* _PROBLEM_
Count the lines in the material below that contain the word "from" and give the number alone.

* _MATERIAL FOR THIS TASK_
....

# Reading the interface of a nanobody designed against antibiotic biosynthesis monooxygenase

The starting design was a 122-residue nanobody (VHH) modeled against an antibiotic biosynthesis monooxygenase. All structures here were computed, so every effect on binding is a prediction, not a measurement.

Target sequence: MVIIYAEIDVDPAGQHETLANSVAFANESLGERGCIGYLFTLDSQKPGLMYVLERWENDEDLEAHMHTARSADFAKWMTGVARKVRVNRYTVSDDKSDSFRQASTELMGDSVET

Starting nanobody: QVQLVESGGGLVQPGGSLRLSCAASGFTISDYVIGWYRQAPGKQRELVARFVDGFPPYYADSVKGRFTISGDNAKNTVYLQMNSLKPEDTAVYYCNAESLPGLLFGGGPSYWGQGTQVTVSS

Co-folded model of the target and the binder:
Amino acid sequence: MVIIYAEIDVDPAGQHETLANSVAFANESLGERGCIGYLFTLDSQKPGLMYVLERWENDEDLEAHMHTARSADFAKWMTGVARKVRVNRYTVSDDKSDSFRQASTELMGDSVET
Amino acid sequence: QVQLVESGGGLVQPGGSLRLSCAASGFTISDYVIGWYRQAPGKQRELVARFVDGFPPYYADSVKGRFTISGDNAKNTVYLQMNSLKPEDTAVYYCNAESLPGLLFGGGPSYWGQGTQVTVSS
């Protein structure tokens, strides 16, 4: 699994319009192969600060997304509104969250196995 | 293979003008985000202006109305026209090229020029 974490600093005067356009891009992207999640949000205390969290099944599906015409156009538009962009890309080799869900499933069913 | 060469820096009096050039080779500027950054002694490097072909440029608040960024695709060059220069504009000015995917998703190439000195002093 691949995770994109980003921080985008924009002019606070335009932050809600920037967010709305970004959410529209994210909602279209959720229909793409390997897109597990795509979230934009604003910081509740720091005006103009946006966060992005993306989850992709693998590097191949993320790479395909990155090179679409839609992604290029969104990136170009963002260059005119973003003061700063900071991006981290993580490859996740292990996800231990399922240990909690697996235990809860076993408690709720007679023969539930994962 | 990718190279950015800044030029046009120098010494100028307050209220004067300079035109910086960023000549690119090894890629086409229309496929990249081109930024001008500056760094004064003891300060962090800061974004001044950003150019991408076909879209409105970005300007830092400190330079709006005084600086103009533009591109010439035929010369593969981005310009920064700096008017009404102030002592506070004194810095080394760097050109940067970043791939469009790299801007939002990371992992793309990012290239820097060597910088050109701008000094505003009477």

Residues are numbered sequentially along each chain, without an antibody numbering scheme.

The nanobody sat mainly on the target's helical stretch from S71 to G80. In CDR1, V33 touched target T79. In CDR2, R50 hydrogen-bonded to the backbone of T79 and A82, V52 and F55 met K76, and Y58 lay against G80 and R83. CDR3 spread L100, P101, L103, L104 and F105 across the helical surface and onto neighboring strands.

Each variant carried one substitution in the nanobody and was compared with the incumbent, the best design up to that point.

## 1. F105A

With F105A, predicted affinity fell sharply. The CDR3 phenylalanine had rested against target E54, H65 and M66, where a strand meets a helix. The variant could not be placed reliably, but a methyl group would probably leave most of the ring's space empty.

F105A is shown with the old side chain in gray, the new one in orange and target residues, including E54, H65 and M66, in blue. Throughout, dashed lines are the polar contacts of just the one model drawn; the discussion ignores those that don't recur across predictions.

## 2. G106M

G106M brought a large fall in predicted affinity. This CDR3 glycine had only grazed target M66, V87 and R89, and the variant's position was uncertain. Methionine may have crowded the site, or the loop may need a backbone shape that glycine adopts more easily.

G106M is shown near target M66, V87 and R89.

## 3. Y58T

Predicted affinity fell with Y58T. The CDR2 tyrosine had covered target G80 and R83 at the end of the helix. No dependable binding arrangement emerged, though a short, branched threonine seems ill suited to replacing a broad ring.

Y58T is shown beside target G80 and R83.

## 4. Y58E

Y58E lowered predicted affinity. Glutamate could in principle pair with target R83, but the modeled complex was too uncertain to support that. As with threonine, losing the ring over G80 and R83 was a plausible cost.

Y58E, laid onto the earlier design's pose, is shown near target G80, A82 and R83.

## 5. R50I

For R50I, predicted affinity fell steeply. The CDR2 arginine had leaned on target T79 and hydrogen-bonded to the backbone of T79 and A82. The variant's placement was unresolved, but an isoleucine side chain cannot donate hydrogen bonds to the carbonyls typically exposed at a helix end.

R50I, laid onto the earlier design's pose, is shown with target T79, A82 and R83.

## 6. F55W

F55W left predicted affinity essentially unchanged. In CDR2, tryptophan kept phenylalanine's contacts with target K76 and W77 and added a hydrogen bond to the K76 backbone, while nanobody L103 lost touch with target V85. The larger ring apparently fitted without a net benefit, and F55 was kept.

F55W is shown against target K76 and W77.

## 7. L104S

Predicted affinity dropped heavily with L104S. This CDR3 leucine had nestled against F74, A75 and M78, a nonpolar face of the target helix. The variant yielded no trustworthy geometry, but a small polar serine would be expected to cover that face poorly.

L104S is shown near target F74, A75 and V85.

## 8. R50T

....

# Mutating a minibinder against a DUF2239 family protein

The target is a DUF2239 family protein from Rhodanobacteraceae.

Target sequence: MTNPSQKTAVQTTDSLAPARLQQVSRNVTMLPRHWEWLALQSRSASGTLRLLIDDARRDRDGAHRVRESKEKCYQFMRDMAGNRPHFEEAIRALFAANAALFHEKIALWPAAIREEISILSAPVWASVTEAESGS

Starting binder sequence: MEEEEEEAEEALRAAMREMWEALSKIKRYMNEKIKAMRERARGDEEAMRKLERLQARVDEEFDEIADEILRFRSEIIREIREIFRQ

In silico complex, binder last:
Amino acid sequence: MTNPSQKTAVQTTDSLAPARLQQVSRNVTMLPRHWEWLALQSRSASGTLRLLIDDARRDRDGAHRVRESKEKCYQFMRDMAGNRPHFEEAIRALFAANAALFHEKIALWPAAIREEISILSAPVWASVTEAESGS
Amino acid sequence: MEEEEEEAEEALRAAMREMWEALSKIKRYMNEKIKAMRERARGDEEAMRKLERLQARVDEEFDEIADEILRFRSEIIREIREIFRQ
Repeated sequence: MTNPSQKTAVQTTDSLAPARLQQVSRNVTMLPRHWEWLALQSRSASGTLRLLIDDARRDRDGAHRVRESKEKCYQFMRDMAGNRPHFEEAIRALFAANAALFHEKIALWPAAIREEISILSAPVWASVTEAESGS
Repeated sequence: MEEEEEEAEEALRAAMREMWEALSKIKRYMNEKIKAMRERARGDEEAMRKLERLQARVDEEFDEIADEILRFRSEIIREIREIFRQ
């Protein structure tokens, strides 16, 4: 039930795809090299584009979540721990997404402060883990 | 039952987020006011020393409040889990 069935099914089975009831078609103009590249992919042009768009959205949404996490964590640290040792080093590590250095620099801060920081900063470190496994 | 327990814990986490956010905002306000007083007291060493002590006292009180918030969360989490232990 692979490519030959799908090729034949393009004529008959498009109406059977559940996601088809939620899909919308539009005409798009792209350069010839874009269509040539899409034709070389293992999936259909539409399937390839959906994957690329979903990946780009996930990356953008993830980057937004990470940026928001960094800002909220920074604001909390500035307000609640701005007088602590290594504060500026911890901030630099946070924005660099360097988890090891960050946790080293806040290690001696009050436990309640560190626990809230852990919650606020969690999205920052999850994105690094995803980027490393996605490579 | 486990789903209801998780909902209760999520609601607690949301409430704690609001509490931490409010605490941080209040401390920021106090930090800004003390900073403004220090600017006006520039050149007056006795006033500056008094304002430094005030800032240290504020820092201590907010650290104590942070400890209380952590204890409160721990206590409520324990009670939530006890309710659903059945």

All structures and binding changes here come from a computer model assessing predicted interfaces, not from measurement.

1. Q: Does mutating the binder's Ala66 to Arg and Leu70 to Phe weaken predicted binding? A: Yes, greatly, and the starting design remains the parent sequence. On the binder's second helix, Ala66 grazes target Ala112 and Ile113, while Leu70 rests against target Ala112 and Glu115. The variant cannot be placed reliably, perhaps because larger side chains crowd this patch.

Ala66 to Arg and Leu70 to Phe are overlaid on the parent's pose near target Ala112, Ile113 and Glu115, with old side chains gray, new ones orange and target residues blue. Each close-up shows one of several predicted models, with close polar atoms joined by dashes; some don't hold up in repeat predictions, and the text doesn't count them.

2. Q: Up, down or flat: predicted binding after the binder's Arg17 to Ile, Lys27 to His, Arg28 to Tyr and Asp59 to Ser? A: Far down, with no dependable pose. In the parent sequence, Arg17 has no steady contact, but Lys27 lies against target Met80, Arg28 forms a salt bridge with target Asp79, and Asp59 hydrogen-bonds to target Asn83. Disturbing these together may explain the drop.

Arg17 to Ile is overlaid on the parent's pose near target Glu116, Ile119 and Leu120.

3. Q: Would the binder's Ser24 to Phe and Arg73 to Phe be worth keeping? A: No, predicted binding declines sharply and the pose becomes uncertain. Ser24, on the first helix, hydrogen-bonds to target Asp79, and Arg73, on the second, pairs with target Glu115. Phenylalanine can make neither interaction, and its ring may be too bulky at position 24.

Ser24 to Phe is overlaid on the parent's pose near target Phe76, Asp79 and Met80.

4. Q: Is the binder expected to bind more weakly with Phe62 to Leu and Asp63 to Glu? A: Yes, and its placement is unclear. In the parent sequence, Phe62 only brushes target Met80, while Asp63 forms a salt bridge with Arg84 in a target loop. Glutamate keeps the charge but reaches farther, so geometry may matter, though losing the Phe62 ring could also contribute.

....

* _EXPECTED ANSWER_
3